++++ DATA EXTRACT ++++

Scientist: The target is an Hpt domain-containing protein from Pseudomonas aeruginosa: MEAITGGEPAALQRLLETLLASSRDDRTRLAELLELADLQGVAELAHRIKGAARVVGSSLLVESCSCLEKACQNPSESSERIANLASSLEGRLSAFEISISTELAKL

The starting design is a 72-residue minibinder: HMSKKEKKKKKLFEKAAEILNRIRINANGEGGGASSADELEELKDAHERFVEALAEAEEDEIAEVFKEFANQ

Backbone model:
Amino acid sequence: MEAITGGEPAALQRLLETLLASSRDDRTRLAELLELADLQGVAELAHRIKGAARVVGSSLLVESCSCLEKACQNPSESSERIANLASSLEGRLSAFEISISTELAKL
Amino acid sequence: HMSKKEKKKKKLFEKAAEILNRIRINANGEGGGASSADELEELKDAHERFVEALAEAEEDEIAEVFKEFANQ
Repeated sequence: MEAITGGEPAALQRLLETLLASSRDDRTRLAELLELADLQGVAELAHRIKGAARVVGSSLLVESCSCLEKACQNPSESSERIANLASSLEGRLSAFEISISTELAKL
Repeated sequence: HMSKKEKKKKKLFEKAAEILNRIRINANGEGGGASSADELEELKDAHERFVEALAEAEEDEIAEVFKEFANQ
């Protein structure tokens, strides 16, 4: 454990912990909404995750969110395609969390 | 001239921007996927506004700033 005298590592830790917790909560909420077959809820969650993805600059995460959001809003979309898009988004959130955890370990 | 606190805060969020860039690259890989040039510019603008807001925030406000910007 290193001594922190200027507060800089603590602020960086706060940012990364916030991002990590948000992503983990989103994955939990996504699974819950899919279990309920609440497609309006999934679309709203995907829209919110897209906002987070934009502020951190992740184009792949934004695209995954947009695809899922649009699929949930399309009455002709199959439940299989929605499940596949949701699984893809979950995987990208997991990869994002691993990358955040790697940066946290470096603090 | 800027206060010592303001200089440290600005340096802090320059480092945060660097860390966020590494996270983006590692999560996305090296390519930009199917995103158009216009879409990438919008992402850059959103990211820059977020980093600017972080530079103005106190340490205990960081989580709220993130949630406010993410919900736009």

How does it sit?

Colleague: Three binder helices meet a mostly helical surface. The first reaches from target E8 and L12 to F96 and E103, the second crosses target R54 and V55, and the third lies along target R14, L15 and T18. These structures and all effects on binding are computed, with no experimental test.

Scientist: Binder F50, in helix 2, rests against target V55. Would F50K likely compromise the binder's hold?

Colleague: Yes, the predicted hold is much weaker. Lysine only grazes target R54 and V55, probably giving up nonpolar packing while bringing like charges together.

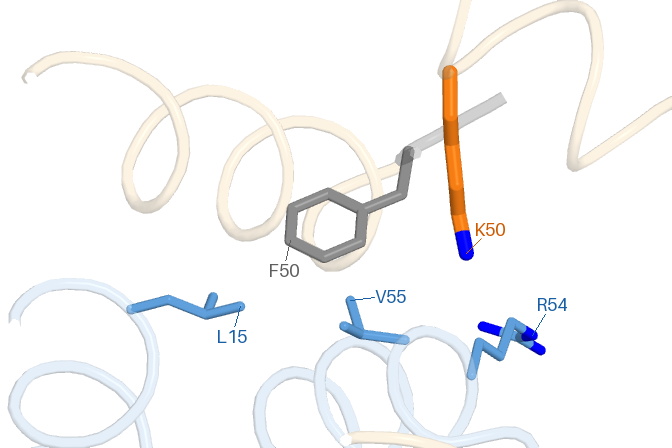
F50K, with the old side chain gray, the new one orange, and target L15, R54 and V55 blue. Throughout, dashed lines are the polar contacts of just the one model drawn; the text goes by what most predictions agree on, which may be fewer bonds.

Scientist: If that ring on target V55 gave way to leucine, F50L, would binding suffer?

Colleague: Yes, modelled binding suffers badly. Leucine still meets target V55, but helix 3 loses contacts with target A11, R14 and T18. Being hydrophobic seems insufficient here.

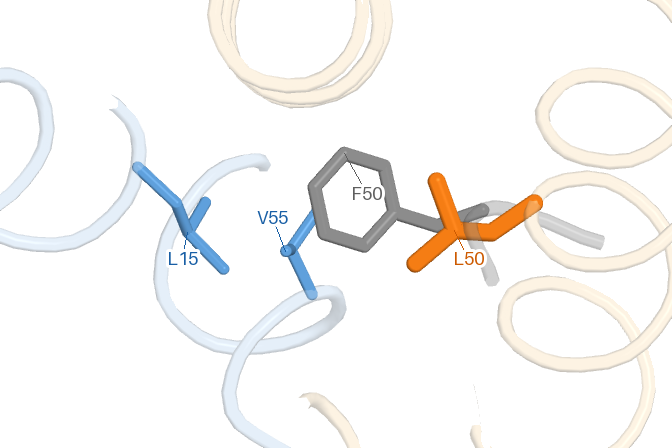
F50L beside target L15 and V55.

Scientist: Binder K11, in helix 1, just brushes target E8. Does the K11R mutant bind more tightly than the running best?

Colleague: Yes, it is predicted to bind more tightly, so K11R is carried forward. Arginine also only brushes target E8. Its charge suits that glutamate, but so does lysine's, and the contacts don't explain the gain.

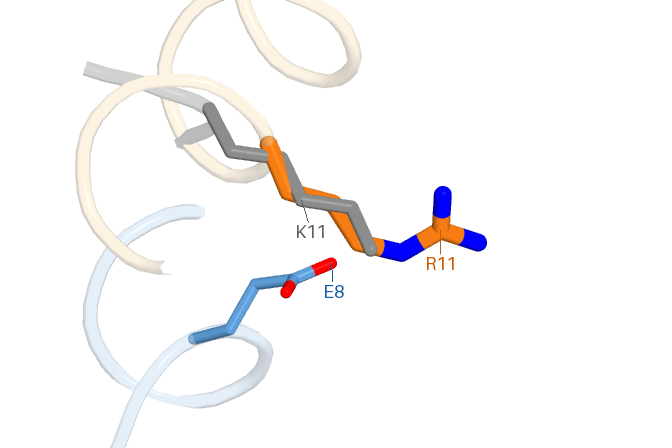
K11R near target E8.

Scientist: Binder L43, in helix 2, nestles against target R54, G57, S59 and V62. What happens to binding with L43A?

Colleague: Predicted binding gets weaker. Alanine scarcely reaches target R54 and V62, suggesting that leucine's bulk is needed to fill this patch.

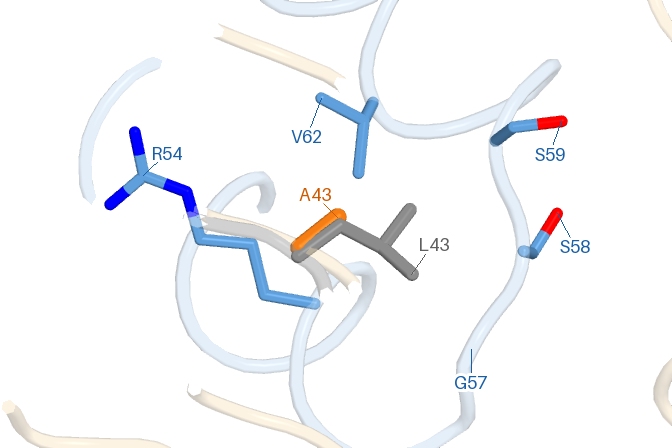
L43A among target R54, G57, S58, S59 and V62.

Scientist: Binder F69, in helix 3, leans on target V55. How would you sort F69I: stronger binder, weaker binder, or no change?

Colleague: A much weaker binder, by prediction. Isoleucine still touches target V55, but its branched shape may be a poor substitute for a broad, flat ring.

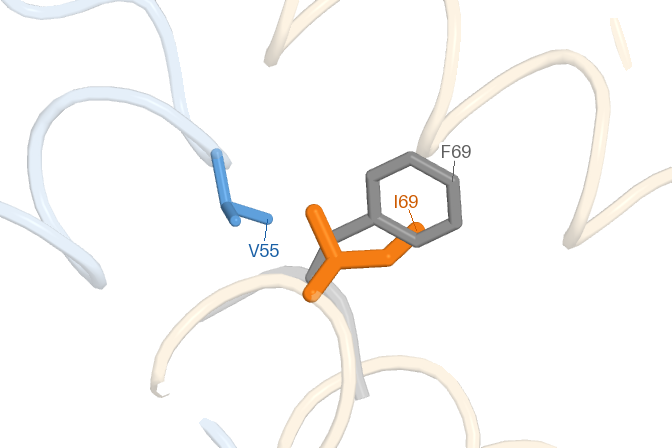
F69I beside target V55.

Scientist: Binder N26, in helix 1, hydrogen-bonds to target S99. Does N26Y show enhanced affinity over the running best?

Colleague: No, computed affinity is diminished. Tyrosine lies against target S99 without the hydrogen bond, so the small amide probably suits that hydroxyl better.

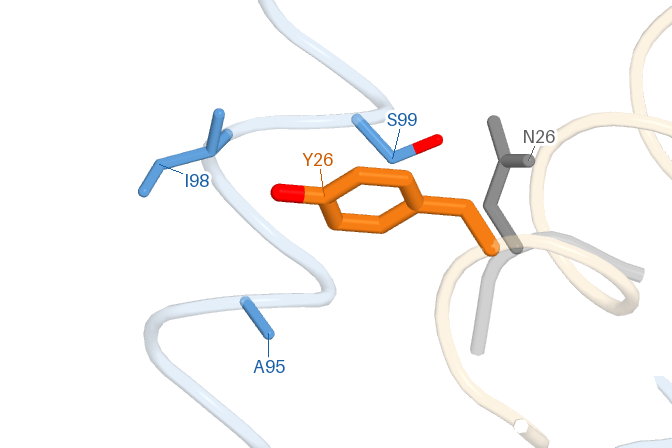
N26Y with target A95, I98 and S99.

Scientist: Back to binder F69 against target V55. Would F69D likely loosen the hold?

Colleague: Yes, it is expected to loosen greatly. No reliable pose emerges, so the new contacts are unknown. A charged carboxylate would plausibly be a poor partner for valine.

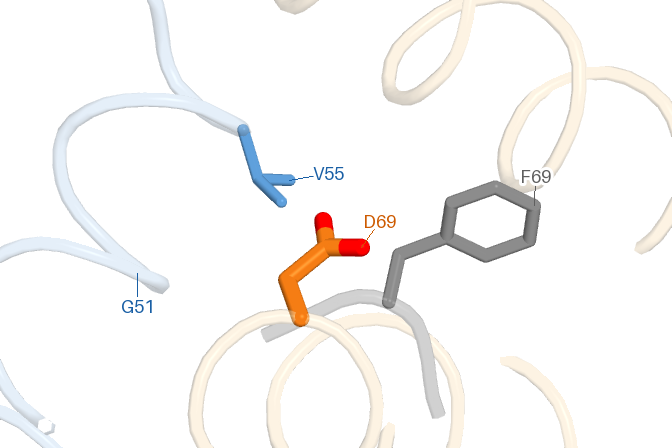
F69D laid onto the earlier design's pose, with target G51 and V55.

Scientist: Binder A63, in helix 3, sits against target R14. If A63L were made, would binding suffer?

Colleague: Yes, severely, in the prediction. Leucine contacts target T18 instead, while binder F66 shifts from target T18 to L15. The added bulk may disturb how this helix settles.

++++

TASK REQUIREMENTS:
Quote exactly, and nothing besides, the lines from the one with "Colleague: Predicted binding" through the end of the records above; include both ends and omit the pictures.

OUTPUT FOR THIS EXERCISE:
Colleague: Predicted binding gets weaker. Alanine scarcely reaches target R54 and V62, suggesting that leucine's bulk is needed to fill this patch.

L43A among target R54, G57, S58, S59 and V62.

Scientist: Binder F69, in helix 3, leans on target V55. How would you sort F69I: stronger binder, weaker binder, or no change?

Colleague: A much weaker binder, by prediction. Isoleucine still touches target V55, but its branched shape may be a poor substitute for a broad, flat ring.

F69I beside target V55.

Scientist: Binder N26, in helix 1, hydrogen-bonds to target S99. Does N26Y show enhanced affinity over the running best?

Colleague: No, computed affinity is diminished. Tyrosine lies against target S99 without the hydrogen bond, so the small amide probably suits that hydroxyl better.

N26Y with target A95, I98 and S99.

Scientist: Back to binder F69 against target V55. Would F69D likely loosen the hold?

Colleague: Yes, it is expected to loosen greatly. No reliable pose emerges, so the new contacts are unknown. A charged carboxylate would plausibly be a poor partner for valine.

F69D laid onto the earlier design's pose, with target G51 and V55.

Scientist: Binder A63, in helix 3, sits against target R14. If A63L were made, would binding suffer?

Colleague: Yes, severely, in the prediction. Leucine contacts target T18 instead, while binder F66 shifts from target T18 to L15. The added bulk may disturb how this helix settles.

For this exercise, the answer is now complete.